VOCs can also get outside, which is when Washoe county steps in. Michael Wolf is with the county’s air quality management division.

“If you have the potential to emit two pounds per day or greater, you have to get an air permit through us,” he says.

Wolf says to reach that threshold, cannabis facilities would need to grow roughly 100 plants per year. But according to his calculations…

“The average facility in Washoe County would grow about 10,000 plants a year,” Wolf says.

Credit Michelle Matus
Employees at Silver State Relief trim marijuana plants. The company provides them with masks, although some choose not to use them all the time.
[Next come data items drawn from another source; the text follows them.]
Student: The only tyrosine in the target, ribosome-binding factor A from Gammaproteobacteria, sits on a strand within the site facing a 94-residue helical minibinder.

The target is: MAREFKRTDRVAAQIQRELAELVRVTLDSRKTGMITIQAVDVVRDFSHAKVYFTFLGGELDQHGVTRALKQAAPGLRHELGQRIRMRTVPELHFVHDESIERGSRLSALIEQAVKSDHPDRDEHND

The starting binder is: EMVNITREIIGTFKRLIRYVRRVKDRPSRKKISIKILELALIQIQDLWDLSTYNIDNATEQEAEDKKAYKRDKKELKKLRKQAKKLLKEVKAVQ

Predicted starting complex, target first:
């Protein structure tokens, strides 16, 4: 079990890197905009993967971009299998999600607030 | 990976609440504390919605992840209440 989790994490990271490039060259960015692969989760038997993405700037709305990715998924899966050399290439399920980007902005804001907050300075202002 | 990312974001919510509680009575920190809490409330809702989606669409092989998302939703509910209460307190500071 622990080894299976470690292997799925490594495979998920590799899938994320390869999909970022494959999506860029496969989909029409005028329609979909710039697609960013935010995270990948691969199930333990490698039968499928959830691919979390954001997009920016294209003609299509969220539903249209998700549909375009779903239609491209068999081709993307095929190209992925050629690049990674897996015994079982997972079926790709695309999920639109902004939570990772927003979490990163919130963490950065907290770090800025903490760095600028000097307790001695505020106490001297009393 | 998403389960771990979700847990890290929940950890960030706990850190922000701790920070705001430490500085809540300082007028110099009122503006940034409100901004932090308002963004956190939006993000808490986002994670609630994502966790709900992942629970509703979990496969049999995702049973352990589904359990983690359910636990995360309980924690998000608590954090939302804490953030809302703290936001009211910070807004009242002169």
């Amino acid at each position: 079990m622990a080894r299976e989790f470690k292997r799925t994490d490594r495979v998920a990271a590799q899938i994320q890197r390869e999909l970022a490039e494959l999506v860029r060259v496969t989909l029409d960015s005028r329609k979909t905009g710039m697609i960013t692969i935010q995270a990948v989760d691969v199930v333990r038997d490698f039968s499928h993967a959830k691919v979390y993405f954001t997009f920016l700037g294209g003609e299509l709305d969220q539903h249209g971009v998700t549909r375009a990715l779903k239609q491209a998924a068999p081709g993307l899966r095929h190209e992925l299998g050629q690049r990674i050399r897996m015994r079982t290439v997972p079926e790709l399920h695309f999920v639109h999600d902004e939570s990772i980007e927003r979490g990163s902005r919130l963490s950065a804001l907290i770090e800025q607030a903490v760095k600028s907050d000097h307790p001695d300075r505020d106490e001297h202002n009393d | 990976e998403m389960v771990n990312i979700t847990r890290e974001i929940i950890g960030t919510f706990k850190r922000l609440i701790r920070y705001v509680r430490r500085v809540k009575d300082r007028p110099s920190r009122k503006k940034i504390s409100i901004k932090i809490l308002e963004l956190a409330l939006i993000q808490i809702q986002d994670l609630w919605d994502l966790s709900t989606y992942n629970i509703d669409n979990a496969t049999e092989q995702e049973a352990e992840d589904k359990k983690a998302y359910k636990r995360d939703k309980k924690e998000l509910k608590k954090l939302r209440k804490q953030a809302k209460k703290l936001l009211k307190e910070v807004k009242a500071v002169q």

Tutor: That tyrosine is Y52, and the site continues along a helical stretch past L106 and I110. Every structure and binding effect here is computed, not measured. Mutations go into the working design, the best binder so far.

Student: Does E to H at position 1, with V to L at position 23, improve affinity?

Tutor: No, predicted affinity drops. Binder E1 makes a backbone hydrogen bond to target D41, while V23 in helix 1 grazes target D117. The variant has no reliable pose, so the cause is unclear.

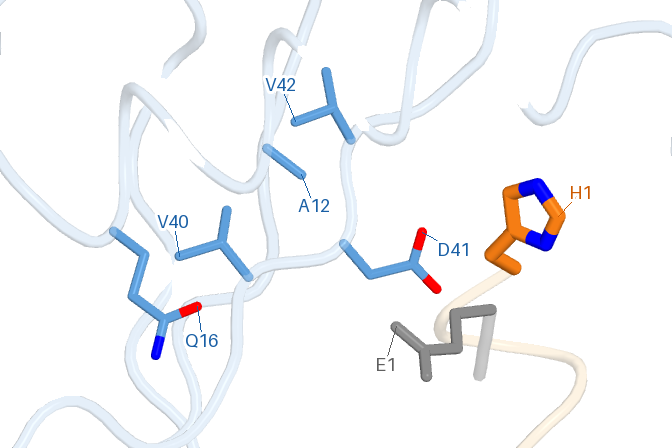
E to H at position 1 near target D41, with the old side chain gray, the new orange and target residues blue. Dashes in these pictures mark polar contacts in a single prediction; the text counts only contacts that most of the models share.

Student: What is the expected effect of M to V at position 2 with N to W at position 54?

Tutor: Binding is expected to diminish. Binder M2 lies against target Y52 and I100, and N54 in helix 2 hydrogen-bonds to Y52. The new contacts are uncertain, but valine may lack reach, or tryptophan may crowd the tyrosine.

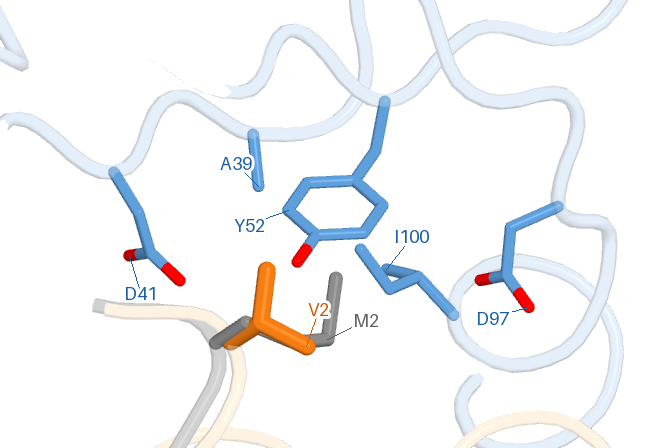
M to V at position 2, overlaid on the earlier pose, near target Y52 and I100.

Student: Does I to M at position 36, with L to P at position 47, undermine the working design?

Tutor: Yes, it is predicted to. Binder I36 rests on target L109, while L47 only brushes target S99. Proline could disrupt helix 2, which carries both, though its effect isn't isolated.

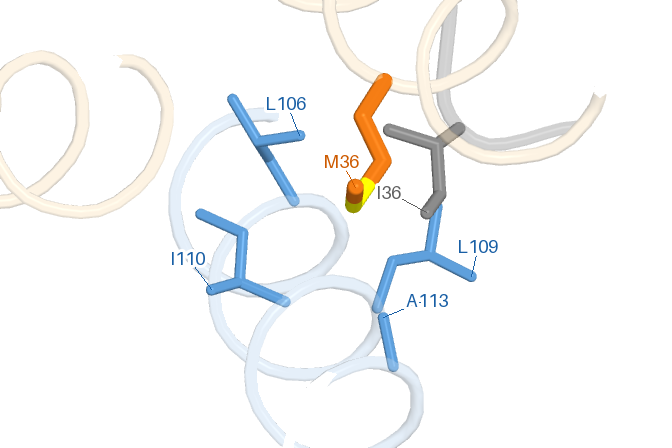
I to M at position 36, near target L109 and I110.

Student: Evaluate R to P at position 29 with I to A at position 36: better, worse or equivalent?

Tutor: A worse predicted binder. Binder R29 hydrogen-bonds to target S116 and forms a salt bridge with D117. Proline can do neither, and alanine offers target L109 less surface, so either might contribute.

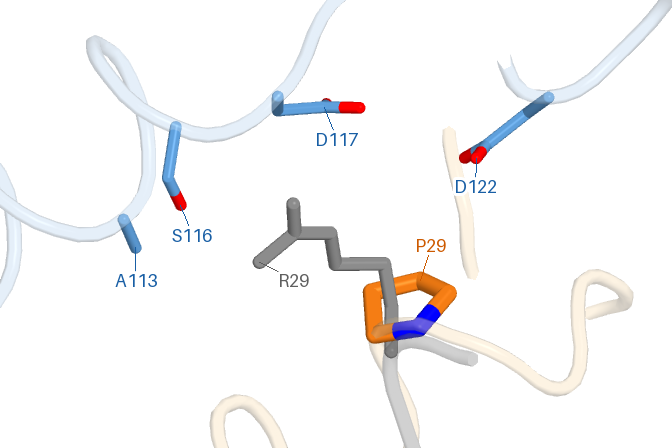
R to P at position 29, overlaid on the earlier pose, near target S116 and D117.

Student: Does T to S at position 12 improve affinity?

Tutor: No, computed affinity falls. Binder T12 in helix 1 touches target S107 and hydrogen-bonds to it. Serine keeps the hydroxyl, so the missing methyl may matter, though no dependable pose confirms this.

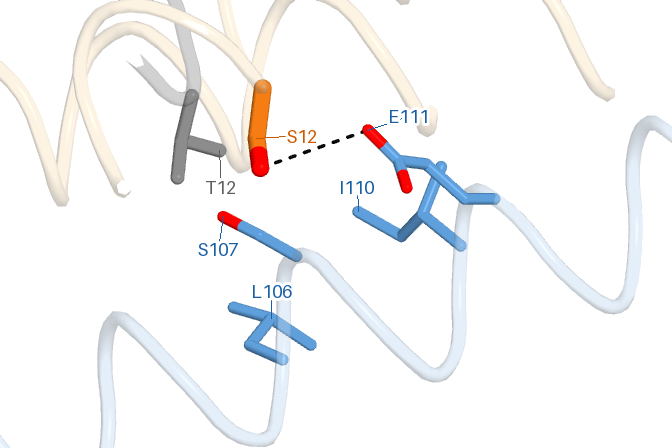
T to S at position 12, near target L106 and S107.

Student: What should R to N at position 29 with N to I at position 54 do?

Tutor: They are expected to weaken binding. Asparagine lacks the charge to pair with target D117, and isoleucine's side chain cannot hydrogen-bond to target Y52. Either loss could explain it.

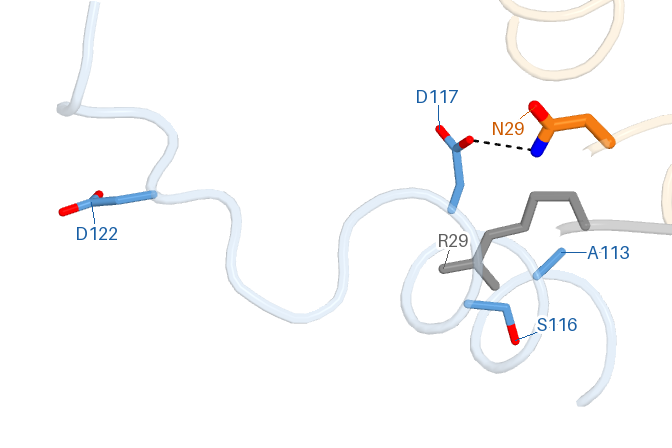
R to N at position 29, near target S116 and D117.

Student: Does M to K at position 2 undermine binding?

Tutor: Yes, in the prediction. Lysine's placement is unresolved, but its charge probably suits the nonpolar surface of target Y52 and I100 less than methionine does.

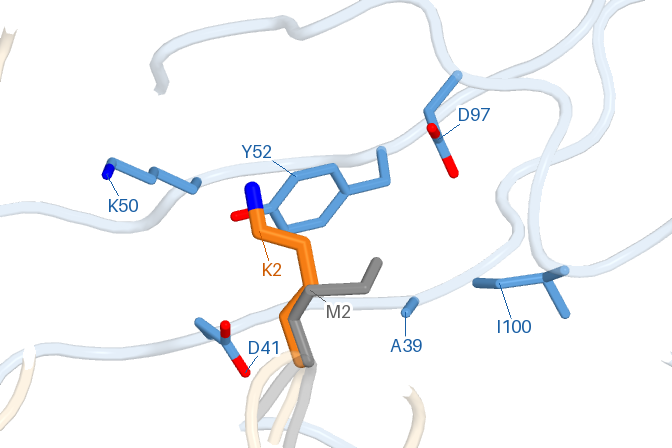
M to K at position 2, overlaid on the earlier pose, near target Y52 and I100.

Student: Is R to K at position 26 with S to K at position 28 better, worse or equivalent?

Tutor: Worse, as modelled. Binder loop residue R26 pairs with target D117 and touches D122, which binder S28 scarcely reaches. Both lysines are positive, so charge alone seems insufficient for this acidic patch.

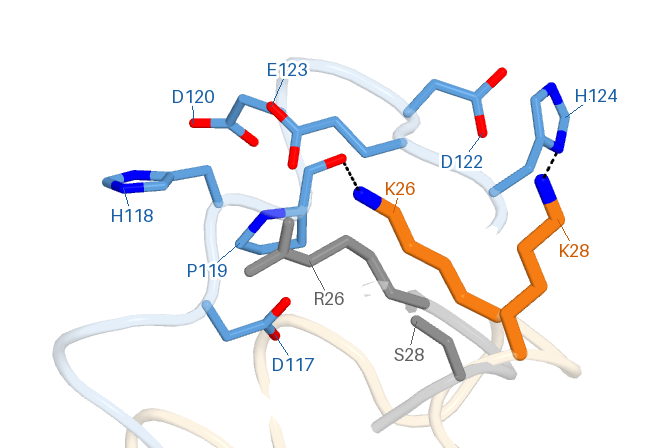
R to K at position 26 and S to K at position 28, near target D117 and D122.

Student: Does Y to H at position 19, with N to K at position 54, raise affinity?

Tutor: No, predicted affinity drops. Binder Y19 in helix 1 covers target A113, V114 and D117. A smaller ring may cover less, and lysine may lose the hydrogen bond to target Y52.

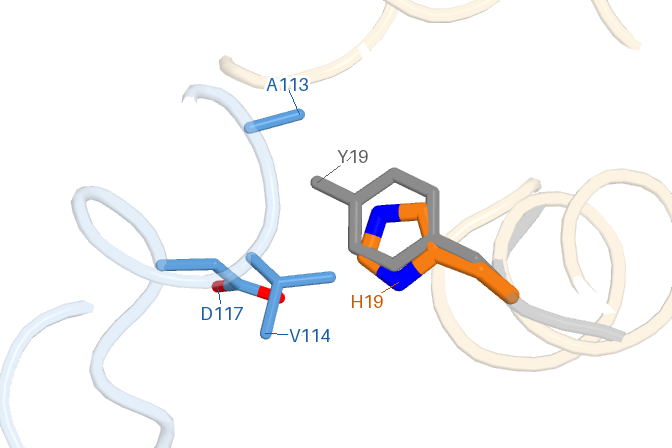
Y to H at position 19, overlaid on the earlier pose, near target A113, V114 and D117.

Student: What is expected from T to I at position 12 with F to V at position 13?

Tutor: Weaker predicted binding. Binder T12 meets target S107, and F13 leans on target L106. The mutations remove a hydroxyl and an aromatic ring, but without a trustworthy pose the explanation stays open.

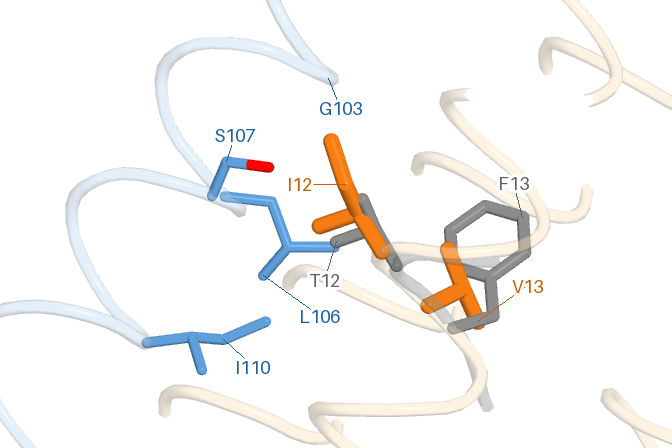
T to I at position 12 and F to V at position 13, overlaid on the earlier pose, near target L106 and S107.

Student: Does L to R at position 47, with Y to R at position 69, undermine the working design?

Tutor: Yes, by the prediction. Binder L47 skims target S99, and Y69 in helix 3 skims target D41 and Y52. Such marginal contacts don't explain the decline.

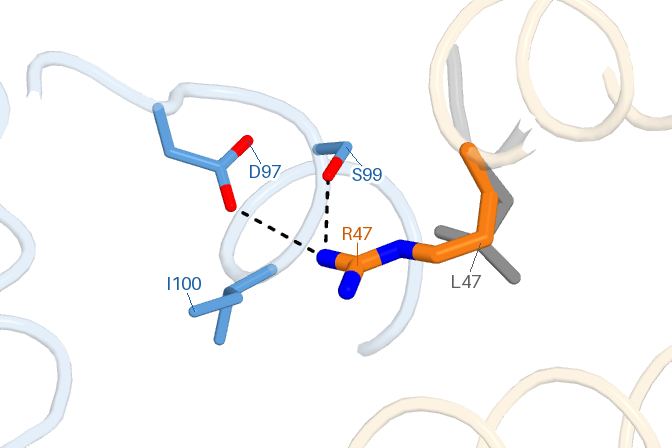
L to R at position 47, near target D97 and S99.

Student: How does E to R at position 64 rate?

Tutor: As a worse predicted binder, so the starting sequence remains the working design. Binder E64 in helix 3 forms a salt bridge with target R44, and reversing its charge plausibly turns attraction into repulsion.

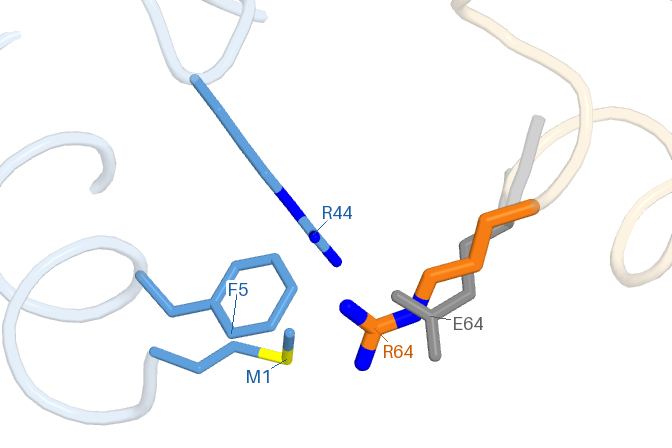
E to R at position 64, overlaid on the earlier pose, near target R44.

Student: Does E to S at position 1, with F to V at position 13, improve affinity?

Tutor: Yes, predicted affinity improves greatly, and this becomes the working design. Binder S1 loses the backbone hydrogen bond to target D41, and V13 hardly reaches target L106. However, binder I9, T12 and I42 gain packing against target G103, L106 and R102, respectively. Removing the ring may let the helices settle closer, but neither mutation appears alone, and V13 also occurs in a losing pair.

Nevada OSHA currently has no specific regulations for cannabis companies, and little is known at this point about the potential air quality impact to employees.
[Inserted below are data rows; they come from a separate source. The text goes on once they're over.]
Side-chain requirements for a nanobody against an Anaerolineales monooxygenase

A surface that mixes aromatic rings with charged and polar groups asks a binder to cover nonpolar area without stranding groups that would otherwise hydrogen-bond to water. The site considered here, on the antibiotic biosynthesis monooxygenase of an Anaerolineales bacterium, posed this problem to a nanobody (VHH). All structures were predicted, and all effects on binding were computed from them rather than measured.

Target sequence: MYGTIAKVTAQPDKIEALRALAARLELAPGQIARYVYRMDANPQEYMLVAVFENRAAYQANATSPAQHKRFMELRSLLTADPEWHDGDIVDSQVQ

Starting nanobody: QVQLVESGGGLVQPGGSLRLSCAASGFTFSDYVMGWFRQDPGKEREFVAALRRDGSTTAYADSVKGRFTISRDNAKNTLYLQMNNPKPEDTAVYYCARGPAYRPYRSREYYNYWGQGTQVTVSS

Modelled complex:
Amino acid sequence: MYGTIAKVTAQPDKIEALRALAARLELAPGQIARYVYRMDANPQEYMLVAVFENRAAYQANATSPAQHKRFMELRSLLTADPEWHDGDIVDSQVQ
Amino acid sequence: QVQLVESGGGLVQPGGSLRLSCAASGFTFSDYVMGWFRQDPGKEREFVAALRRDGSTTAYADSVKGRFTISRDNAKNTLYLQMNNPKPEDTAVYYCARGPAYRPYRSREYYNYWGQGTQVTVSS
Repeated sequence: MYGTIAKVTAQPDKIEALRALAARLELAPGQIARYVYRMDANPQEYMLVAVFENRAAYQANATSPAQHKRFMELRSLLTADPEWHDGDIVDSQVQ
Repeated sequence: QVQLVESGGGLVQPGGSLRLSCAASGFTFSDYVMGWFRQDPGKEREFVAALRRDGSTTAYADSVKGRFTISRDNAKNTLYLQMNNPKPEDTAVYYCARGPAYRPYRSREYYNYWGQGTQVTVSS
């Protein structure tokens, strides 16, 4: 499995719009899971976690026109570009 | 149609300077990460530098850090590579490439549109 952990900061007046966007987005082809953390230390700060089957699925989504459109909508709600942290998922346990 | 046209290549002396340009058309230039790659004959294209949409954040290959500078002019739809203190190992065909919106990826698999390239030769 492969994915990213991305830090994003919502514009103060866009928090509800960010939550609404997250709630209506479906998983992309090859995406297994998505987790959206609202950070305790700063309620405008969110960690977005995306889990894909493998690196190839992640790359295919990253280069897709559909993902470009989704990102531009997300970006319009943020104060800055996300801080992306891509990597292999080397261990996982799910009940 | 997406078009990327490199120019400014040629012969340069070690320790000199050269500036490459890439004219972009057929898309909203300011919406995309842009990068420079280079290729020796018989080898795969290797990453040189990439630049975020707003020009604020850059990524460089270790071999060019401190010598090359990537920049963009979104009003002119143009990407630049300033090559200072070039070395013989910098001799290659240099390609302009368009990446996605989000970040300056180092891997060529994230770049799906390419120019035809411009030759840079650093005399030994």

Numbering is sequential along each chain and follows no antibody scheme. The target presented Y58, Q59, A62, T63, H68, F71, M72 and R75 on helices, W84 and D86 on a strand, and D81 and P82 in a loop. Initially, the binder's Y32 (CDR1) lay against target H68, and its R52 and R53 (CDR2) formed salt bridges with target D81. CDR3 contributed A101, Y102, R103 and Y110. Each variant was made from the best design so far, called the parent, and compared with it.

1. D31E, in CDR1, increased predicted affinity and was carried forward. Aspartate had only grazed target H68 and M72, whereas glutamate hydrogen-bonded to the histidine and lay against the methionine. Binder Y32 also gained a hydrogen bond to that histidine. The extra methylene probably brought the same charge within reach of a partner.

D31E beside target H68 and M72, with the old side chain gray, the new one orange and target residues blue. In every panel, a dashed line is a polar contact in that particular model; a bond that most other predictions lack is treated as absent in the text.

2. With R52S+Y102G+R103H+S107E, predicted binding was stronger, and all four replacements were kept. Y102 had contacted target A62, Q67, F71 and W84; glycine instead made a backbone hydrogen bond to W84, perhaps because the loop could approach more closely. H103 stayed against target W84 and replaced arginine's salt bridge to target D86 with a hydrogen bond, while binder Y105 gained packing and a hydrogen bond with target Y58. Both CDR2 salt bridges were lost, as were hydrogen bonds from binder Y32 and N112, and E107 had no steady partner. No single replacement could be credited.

Plants and automobiles all emit VOCs outdoors, but at a small rate. Wolf says it doesn’t become a problem until there’s a high concentration in one area, like in Los Angeles where thousands of car engines can cause smog.

But still, the county has implemented some rules to limit the amount of VOCs emitted to the atmosphere.
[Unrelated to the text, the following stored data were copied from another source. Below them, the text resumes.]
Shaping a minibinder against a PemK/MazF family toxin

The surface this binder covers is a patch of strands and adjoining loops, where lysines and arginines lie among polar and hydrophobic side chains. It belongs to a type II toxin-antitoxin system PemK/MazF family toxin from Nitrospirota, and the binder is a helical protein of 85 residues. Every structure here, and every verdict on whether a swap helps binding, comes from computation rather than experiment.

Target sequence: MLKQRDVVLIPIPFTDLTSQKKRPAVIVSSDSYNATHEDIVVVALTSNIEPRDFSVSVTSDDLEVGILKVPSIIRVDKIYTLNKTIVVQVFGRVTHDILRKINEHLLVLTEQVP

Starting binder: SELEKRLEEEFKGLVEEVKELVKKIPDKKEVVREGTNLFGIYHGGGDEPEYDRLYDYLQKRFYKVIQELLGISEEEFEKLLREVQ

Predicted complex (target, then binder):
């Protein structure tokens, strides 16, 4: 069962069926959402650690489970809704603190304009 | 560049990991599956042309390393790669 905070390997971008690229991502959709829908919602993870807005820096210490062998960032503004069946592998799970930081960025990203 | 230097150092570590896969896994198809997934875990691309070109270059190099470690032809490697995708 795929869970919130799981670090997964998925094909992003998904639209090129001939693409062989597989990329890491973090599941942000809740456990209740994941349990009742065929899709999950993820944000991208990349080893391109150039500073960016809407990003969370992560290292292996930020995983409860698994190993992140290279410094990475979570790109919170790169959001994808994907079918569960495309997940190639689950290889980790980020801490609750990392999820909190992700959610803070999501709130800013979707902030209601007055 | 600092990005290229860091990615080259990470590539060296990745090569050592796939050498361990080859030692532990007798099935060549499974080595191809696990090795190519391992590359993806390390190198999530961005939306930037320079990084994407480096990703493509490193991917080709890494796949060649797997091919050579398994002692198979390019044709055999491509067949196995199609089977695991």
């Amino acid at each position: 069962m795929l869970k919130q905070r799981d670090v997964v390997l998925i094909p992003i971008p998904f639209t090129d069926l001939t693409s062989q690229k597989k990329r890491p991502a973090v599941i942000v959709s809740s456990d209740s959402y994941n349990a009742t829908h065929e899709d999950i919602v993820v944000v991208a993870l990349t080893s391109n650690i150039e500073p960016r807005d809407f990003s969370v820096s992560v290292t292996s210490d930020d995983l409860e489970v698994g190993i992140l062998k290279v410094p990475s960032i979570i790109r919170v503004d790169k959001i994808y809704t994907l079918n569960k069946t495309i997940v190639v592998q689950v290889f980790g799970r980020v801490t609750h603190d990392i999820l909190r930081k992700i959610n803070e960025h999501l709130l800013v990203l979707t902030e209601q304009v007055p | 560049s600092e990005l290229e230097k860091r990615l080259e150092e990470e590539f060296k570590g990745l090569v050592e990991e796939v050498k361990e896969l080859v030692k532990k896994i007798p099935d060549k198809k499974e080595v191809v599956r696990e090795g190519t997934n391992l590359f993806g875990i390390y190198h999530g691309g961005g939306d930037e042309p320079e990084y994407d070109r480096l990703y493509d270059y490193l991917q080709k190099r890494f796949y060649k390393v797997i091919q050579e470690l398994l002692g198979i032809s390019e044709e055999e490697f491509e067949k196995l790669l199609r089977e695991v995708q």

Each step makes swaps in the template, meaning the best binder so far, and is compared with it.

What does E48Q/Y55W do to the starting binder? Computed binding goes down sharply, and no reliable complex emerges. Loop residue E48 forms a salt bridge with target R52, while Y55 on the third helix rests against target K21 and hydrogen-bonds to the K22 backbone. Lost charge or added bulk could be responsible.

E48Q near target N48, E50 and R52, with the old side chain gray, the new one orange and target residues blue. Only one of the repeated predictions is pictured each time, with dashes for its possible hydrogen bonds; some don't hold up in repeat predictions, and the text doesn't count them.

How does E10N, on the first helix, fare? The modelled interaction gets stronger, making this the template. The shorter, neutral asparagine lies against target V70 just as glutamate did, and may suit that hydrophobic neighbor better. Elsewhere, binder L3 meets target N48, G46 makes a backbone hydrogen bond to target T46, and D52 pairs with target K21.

“What we’re requiring on these marijuana facilities is that they have what’s called activated carbon somewhere between their grow rooms and their extraction rooms and the outside,” he says.

That carbon works like a filter that you might have in a home furnace, which absorbs the pollutants.

It’s one solution, but officials and researchers admit there is very little known about the cannabis industry’s impact on air quality. And with possible cuts to the EPA’s budget coupled with marijuana’s federally illegal status, much-needed research projects may not be happening anytime soon. 

Noah Glick is a former content director and host at KUNR Public Radio.